§ Work to be completed:
An exact copy is needed of the lines in the entries below from the line with "Binder changes L31V" up to and including the line with "Binder change L30Y", and of nothing else. Leave the pictures out.

§ Given data:
::::::

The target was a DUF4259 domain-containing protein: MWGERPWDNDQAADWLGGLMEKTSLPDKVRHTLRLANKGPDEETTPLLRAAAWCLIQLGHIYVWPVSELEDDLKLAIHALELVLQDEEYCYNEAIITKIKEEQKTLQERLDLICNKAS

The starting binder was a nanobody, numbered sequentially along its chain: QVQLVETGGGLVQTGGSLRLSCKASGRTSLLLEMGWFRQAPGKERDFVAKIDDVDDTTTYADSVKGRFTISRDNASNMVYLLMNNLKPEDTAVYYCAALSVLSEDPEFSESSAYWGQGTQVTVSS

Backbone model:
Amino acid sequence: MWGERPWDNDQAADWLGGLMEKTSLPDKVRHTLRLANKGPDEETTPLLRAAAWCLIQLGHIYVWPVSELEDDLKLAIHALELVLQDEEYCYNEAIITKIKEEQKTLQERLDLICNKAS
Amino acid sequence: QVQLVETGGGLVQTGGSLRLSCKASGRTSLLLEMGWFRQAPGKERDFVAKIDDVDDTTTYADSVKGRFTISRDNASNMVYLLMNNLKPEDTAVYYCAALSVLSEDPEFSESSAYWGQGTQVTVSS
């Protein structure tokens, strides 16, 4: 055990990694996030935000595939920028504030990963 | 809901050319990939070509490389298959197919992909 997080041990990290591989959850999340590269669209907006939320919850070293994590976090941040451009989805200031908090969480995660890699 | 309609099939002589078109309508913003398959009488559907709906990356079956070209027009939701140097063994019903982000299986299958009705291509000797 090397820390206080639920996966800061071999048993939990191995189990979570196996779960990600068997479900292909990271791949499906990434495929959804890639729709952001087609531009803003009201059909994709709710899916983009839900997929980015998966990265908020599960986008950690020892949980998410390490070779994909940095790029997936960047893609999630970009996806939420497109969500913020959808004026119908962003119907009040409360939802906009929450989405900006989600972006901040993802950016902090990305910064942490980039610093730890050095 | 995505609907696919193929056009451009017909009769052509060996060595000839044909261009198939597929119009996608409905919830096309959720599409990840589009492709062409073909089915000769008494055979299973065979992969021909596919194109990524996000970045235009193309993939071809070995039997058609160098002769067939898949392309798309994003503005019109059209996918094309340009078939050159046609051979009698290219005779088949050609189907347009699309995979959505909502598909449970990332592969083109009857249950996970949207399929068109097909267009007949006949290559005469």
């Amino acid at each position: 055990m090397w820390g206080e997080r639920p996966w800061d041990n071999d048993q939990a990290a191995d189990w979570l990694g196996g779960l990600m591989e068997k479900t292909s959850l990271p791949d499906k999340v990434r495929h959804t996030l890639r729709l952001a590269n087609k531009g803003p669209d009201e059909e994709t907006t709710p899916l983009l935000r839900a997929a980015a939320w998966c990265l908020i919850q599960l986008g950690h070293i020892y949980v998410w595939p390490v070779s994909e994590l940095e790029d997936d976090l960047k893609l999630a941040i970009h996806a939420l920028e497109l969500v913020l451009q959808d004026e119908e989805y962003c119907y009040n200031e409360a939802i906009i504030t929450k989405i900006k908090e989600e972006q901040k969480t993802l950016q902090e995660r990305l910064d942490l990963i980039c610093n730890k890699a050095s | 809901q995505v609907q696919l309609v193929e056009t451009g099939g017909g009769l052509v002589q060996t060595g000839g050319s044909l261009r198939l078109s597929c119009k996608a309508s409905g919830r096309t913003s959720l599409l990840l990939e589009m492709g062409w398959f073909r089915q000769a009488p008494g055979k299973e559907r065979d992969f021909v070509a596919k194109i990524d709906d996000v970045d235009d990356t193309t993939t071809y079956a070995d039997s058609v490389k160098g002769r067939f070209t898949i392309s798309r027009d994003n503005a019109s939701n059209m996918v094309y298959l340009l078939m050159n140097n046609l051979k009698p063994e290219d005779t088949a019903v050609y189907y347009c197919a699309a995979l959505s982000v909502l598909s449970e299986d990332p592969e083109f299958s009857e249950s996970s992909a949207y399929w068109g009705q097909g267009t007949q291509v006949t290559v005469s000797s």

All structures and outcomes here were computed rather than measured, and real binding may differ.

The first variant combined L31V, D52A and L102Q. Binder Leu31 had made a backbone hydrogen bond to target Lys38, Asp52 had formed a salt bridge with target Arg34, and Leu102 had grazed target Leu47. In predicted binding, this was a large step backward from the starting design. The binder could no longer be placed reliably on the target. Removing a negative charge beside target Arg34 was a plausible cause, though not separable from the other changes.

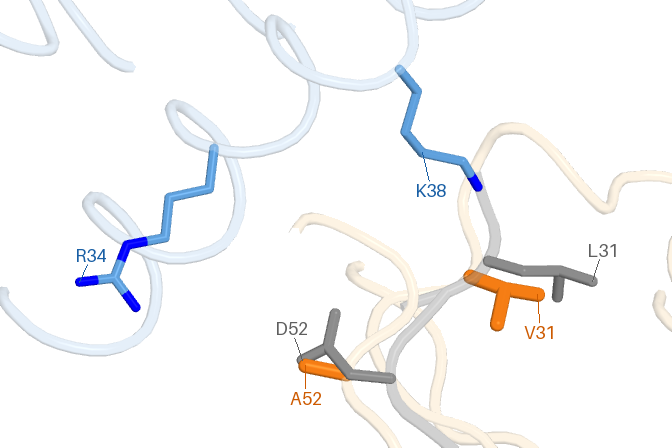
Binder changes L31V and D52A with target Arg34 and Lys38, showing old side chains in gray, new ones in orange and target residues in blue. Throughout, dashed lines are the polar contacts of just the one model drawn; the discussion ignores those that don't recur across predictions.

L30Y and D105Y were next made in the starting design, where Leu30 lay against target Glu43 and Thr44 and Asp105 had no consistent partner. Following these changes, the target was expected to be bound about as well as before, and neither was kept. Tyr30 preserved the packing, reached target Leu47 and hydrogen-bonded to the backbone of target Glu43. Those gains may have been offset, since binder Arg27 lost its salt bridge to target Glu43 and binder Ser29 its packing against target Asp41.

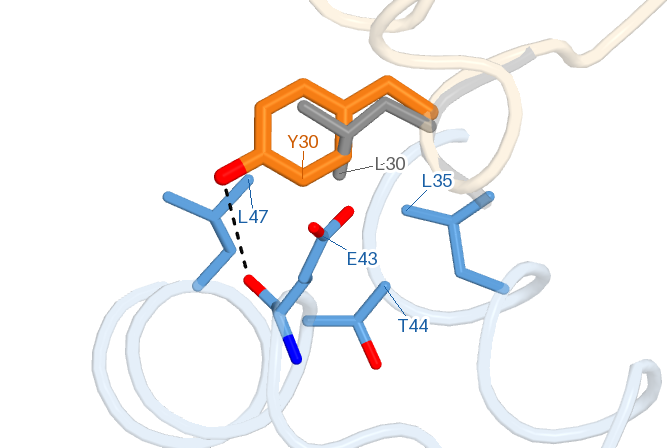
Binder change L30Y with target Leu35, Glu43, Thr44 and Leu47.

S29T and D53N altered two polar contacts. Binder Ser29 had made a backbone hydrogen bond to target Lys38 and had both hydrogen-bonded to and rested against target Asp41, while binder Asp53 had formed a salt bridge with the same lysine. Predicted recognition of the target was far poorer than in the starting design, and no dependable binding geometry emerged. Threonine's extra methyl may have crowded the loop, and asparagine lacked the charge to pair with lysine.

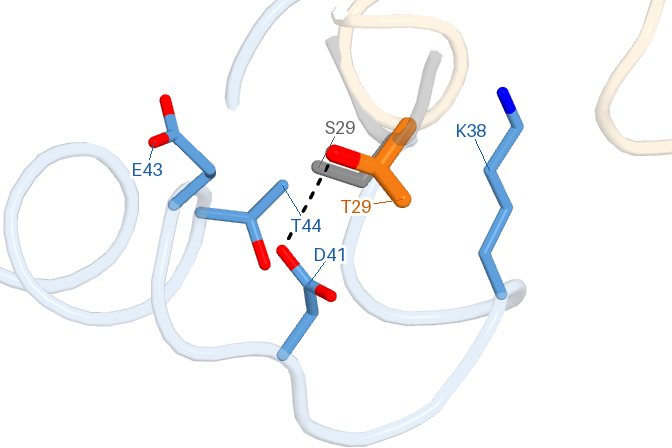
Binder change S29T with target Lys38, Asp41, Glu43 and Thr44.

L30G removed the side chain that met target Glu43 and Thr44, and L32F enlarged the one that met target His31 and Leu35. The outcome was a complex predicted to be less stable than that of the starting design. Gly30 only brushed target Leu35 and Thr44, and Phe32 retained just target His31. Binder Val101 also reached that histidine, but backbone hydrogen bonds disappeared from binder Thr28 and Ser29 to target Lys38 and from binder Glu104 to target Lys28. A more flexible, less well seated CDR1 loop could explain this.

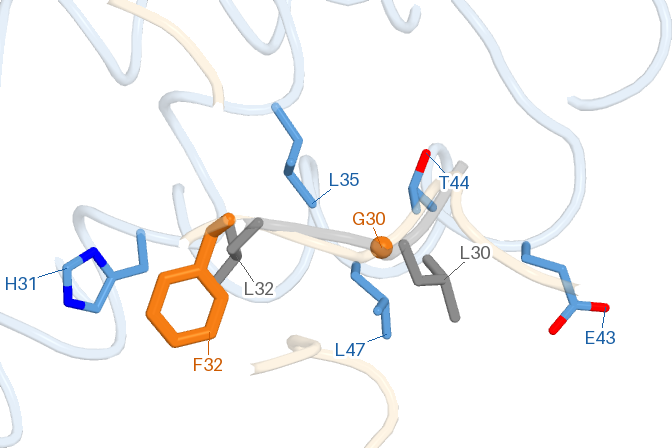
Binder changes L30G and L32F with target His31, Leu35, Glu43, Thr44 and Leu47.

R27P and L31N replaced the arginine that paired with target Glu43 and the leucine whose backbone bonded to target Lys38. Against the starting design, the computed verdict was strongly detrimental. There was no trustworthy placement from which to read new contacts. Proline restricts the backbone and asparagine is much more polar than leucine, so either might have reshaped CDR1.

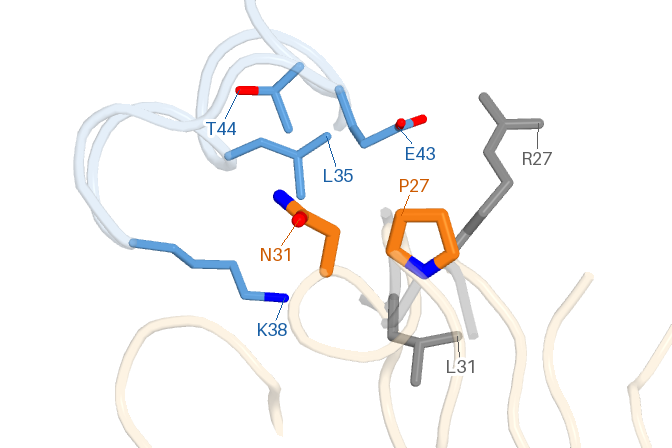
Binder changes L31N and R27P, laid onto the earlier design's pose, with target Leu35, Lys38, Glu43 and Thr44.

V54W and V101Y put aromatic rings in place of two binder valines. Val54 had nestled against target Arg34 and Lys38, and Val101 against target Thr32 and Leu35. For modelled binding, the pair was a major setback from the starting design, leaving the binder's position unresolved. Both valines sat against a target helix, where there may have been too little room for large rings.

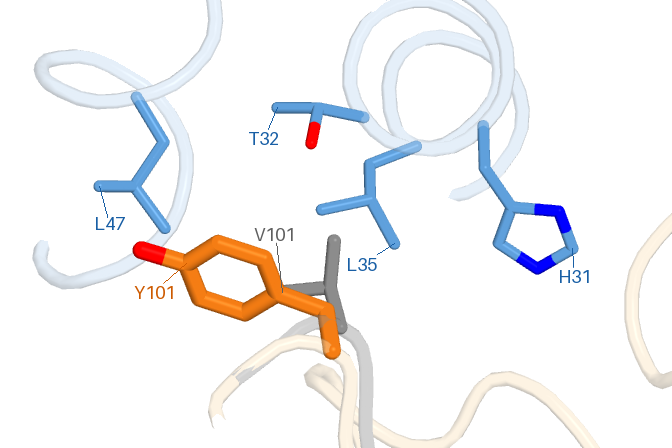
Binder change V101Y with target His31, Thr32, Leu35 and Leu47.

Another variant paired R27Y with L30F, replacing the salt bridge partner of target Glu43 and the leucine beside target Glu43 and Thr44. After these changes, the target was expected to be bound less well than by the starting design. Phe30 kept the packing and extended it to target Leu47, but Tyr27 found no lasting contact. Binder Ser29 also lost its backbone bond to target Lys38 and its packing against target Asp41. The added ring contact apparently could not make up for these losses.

::::::

§ Task response:
Binder changes L31V and D52A with target Arg34 and Lys38, showing old side chains in gray, new ones in orange and target residues in blue. Throughout, dashed lines are the polar contacts of just the one model drawn; the discussion ignores those that don't recur across predictions.

L30Y and D105Y were next made in the starting design, where Leu30 lay against target Glu43 and Thr44 and Asp105 had no consistent partner. Following these changes, the target was expected to be bound about as well as before, and neither was kept. Tyr30 preserved the packing, reached target Leu47 and hydrogen-bonded to the backbone of target Glu43. Those gains may have been offset, since binder Arg27 lost its salt bridge to target Glu43 and binder Ser29 its packing against target Asp41.

Binder change L30Y with target Leu35, Glu43, Thr44 and Leu47.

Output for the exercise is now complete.